| Directions for this task |
In the entries that follow, copy exactly each line from the first through the line with "The binder covered".

[Records from a collection]
━━━━━━━━

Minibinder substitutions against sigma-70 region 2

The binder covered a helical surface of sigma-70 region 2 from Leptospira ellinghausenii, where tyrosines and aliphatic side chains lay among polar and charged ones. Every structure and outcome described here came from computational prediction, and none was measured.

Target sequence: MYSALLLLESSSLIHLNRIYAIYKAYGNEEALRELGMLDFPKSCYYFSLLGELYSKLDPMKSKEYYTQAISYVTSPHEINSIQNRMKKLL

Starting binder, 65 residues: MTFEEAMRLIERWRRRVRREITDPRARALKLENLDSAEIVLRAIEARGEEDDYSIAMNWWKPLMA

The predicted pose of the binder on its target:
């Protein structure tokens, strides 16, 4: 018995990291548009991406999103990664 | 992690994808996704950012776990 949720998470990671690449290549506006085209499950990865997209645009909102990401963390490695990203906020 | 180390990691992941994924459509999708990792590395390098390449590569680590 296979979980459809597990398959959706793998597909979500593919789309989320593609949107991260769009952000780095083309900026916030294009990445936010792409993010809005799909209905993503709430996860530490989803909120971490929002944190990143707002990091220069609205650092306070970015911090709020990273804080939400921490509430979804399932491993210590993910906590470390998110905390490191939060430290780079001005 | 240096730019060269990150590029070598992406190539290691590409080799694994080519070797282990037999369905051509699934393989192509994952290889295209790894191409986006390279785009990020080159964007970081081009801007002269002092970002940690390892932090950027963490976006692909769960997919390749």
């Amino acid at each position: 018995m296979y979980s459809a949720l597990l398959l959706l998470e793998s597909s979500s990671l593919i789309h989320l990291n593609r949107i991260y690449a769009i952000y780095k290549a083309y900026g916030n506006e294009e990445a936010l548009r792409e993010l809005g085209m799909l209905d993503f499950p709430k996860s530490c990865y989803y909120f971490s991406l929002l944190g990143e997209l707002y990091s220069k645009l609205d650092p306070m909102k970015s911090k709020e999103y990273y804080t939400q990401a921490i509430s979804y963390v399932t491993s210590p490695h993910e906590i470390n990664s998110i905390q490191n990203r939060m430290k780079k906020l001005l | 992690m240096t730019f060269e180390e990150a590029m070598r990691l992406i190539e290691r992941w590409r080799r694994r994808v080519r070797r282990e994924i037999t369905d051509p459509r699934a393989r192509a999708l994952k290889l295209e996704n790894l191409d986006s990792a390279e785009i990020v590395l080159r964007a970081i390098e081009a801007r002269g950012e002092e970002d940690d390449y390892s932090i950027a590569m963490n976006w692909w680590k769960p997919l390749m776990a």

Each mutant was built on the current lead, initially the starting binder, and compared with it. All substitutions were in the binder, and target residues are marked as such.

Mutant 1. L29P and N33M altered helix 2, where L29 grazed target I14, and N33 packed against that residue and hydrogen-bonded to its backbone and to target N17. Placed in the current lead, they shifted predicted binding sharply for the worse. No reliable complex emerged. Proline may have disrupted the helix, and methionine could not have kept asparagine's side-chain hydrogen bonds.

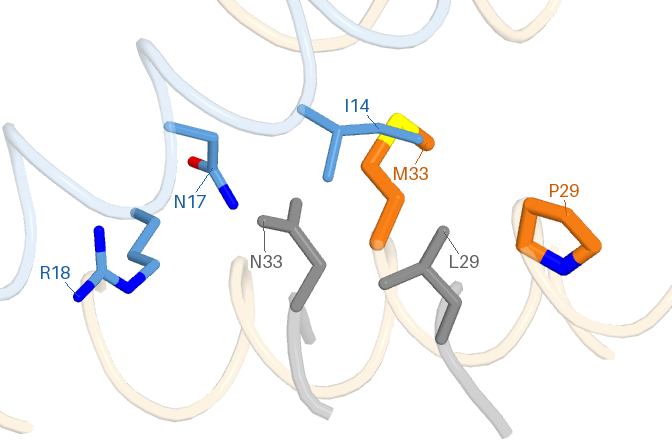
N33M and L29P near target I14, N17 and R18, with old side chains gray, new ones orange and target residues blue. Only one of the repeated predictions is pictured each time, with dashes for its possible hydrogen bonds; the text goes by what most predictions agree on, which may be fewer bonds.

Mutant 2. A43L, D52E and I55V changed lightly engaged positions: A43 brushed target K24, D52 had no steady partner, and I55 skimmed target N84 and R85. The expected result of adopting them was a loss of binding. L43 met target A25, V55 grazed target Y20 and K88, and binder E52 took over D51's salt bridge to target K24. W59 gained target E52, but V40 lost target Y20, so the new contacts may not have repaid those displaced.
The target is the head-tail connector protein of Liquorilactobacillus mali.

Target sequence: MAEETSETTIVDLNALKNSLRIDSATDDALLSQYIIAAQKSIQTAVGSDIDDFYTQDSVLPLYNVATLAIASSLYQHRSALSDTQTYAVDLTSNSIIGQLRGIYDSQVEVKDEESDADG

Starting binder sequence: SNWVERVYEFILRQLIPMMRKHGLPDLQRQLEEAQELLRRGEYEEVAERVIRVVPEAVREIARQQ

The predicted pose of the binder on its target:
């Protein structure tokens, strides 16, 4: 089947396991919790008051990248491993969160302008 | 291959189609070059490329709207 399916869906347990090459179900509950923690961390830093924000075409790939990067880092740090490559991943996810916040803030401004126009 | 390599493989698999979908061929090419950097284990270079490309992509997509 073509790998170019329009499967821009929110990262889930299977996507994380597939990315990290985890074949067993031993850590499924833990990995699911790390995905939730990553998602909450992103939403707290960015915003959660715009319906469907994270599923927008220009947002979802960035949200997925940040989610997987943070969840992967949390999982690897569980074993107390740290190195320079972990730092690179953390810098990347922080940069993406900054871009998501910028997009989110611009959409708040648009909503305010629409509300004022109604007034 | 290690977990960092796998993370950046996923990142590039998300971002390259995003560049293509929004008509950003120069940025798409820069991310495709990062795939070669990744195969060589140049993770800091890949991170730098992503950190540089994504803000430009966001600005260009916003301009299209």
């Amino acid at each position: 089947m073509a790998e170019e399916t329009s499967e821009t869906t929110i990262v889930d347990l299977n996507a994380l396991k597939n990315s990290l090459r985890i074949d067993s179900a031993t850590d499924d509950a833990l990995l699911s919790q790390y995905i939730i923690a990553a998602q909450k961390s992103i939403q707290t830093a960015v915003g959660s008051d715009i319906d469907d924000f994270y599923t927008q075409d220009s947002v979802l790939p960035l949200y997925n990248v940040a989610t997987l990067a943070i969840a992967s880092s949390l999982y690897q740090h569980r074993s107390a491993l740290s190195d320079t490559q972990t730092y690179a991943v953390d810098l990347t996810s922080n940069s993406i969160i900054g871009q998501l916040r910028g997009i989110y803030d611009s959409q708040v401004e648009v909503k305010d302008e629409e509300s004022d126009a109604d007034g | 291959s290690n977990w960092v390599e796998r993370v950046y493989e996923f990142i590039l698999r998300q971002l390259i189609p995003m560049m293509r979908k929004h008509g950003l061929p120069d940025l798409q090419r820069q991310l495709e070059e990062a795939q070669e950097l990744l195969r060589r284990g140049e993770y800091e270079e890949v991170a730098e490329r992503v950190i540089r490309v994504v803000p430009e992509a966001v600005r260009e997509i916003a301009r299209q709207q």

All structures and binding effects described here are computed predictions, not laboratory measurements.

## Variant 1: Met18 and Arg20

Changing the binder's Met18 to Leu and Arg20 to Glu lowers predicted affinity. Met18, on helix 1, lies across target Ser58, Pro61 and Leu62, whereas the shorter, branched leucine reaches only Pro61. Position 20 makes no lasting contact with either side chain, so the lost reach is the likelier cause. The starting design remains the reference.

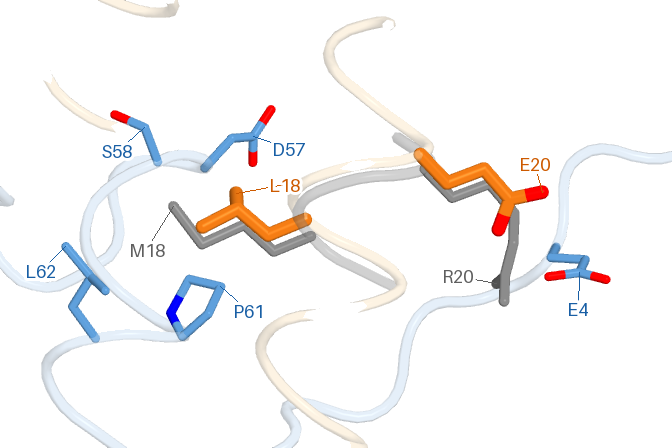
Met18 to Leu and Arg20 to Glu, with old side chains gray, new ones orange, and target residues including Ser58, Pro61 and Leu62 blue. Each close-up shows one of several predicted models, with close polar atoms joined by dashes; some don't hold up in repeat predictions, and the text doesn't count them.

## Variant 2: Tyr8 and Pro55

━━━━━━━━

| Exercise output |
Minibinder substitutions against sigma-70 region 2

The binder covered a helical surface of sigma-70 region 2 from Leptospira ellinghausenii, where tyrosines and aliphatic side chains lay among polar and charged ones. Every structure and outcome described here came from computational prediction, and none was measured.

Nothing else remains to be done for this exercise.